A High Court challenge to these actions on the basis of an improper use of anti-terror powers and breach of human rights was rejected. Before the Court of Appeal, Mr Miranda argued that the High Court had erred in its approach.

Section 1 TA defines certain acts (or threats thereof) as “terrorism” (including not only violence against people or property damage but endangering life, creating a serious risk to the health or safety of a section of the public and interference or serious disruption of an “electronic system”). To thwart terrorists (per s.40(1)(b)), schedule 7 permits the detention and questioning of anyone entering or leaving the UK for up to nine hours, whether or not there are grounds for suspicion.

Giving the sole judgment in the case, Lord Dyson dismissed the arguments attacking the legality of the exercise of the anti-terror powers. Although the Metropolitan Police had acted on the basis of intelligence from MI5, there was nothing improper in this as “the police are plainly entitled to rely on intelligence emanating from the Security Service” [37].

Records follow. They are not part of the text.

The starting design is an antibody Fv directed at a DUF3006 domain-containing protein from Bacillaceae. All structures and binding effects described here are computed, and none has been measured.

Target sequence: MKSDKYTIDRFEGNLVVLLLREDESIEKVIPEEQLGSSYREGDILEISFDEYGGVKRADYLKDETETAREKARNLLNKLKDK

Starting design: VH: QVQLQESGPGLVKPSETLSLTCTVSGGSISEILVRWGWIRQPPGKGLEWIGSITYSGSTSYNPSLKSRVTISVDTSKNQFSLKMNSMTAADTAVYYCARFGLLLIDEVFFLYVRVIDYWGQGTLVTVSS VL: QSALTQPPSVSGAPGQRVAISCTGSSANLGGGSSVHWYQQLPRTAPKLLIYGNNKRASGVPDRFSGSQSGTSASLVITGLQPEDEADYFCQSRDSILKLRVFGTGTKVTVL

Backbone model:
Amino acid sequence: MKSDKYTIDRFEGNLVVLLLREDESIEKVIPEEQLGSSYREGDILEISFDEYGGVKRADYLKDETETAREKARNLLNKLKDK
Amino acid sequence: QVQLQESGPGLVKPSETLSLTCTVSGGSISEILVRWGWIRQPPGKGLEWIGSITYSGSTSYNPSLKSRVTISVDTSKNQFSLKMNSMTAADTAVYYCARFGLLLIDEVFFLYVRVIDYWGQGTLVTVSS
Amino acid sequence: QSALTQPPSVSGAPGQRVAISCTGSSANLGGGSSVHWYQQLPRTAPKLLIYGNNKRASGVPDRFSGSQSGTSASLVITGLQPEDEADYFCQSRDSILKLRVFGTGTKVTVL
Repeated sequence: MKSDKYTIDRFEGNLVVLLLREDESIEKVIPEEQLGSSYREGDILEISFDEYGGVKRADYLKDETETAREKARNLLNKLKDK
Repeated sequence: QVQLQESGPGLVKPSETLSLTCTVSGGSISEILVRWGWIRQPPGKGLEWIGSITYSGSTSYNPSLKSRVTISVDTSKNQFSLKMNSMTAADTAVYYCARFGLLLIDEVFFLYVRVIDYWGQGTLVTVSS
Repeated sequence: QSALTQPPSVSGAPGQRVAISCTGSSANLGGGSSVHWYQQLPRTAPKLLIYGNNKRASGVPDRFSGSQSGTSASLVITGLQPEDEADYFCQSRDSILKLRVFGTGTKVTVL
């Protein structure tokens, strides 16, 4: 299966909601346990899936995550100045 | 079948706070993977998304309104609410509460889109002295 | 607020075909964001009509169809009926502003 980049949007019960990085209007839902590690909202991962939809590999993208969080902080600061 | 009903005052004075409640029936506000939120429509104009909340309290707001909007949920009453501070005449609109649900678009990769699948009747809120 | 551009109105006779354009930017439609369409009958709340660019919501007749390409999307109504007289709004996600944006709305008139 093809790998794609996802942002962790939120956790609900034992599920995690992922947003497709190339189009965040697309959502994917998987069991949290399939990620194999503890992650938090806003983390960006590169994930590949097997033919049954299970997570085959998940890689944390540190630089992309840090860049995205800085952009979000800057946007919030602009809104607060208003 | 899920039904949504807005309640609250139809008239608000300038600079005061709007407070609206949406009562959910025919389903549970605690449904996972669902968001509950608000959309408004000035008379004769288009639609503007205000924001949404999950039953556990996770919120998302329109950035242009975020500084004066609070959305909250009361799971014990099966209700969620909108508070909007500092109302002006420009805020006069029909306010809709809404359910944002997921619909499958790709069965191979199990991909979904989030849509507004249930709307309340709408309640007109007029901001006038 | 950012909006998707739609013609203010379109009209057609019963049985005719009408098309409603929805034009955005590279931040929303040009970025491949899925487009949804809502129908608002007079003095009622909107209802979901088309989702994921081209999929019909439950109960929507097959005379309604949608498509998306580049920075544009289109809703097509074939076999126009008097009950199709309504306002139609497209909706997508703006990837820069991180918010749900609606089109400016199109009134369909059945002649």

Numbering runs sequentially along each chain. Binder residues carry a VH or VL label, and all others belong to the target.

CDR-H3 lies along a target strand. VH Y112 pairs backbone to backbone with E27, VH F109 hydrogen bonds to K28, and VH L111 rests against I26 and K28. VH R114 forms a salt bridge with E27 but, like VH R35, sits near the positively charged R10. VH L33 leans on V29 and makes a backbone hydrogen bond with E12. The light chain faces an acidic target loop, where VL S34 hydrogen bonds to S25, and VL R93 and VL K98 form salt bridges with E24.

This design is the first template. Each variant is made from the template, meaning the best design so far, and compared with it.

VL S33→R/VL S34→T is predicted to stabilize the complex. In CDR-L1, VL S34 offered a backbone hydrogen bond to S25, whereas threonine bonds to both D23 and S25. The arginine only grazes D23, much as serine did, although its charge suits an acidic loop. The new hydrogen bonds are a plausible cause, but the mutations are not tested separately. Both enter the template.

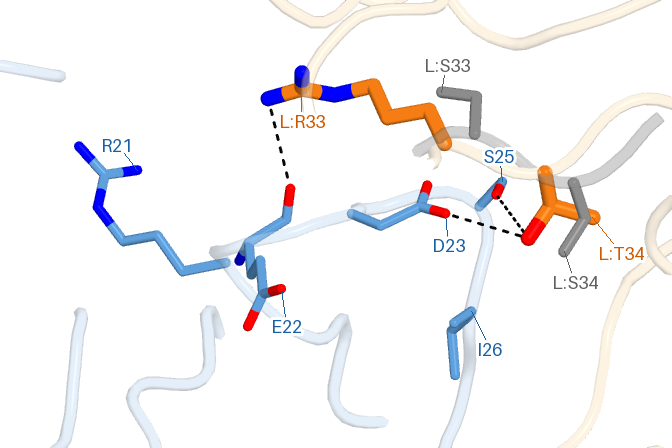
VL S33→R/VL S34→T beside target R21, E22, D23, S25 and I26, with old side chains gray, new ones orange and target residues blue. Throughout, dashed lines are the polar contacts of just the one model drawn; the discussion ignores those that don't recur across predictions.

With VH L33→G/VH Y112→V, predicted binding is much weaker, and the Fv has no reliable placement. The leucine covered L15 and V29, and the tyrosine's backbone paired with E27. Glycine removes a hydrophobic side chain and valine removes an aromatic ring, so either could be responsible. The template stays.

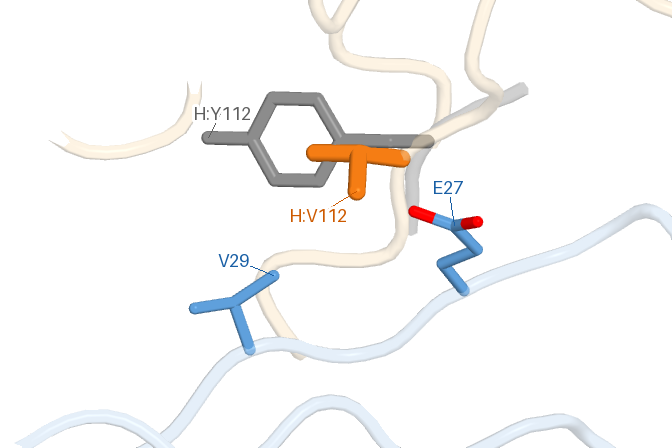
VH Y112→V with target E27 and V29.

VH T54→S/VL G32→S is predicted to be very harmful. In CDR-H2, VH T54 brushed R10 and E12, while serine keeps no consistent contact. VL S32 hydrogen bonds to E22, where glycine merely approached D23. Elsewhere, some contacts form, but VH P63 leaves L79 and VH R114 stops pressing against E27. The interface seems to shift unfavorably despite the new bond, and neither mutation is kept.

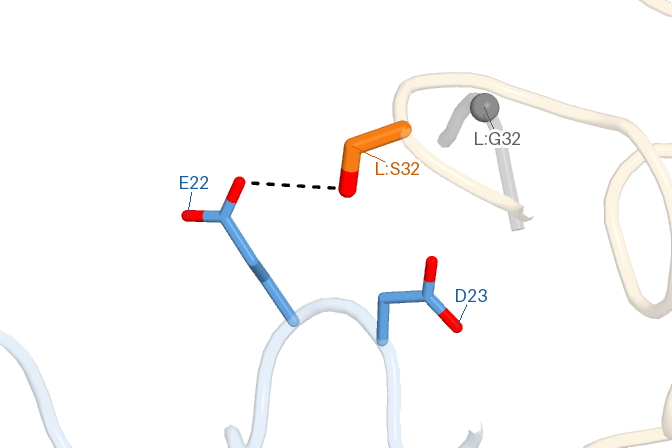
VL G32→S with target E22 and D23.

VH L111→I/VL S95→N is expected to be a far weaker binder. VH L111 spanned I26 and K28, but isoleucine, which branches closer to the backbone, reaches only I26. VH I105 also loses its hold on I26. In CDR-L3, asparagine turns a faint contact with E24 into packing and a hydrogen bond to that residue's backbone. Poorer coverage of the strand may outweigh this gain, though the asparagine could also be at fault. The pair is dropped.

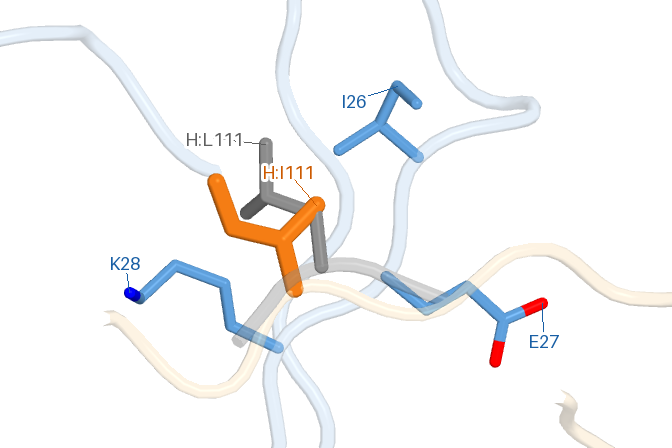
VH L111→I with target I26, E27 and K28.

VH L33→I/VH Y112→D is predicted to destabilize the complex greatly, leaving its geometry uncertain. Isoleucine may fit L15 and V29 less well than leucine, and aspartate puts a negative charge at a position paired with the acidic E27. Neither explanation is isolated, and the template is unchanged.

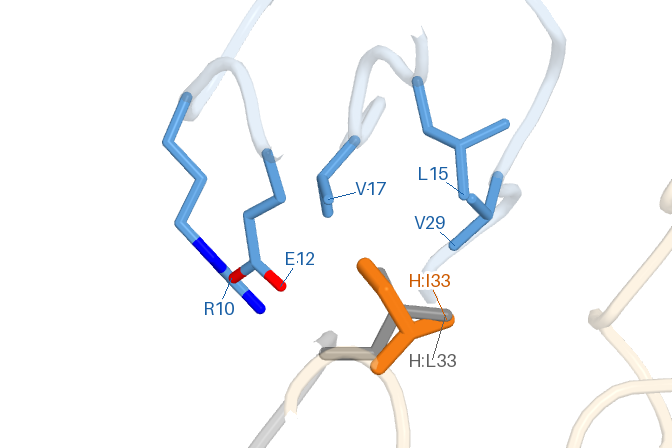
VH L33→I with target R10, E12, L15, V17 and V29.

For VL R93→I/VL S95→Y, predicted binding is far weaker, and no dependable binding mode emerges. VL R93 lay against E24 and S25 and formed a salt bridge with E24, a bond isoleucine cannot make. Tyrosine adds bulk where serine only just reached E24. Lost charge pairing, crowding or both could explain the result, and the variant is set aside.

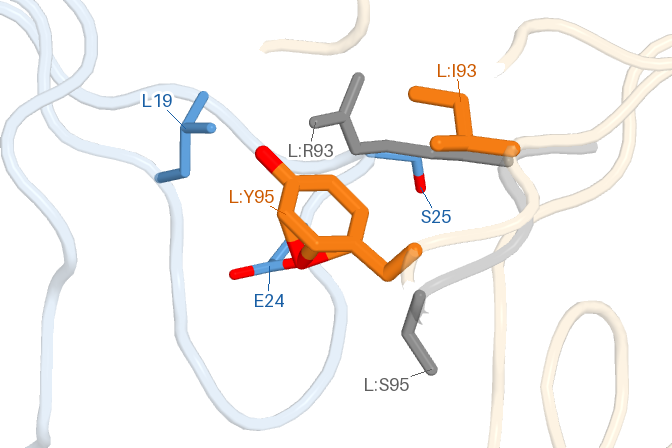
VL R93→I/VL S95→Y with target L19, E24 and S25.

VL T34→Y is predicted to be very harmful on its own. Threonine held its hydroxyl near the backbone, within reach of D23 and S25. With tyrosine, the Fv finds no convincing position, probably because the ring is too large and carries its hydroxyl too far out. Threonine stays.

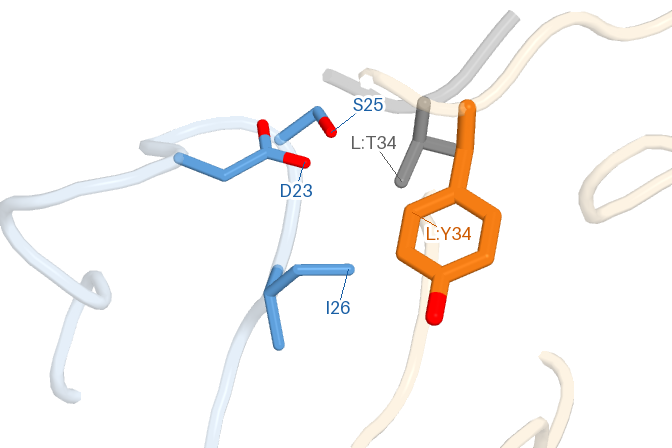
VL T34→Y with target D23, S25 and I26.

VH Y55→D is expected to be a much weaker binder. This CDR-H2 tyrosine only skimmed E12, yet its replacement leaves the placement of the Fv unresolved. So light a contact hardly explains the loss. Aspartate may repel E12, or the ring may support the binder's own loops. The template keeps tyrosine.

Similarly, the Court rejected the argument that the detention was a disproportionate interference with the right to freedom of expression under Article 10 ECHR. It agreed with the High Court that the evidence invoking a threat to national security was “compelling” and that the seized data was “highly likely to describe techniques that have been crucial in life-saving counter-terrorism operations” [82]. By contrast the Court was unimpressed with the attempts to argue that poorly explained techniques of “responsible journalism” could neutralise any national security threat given the unpredictable ways in which seemingly innocent pieces of information might “jigsaw” together in the hands of terrorists.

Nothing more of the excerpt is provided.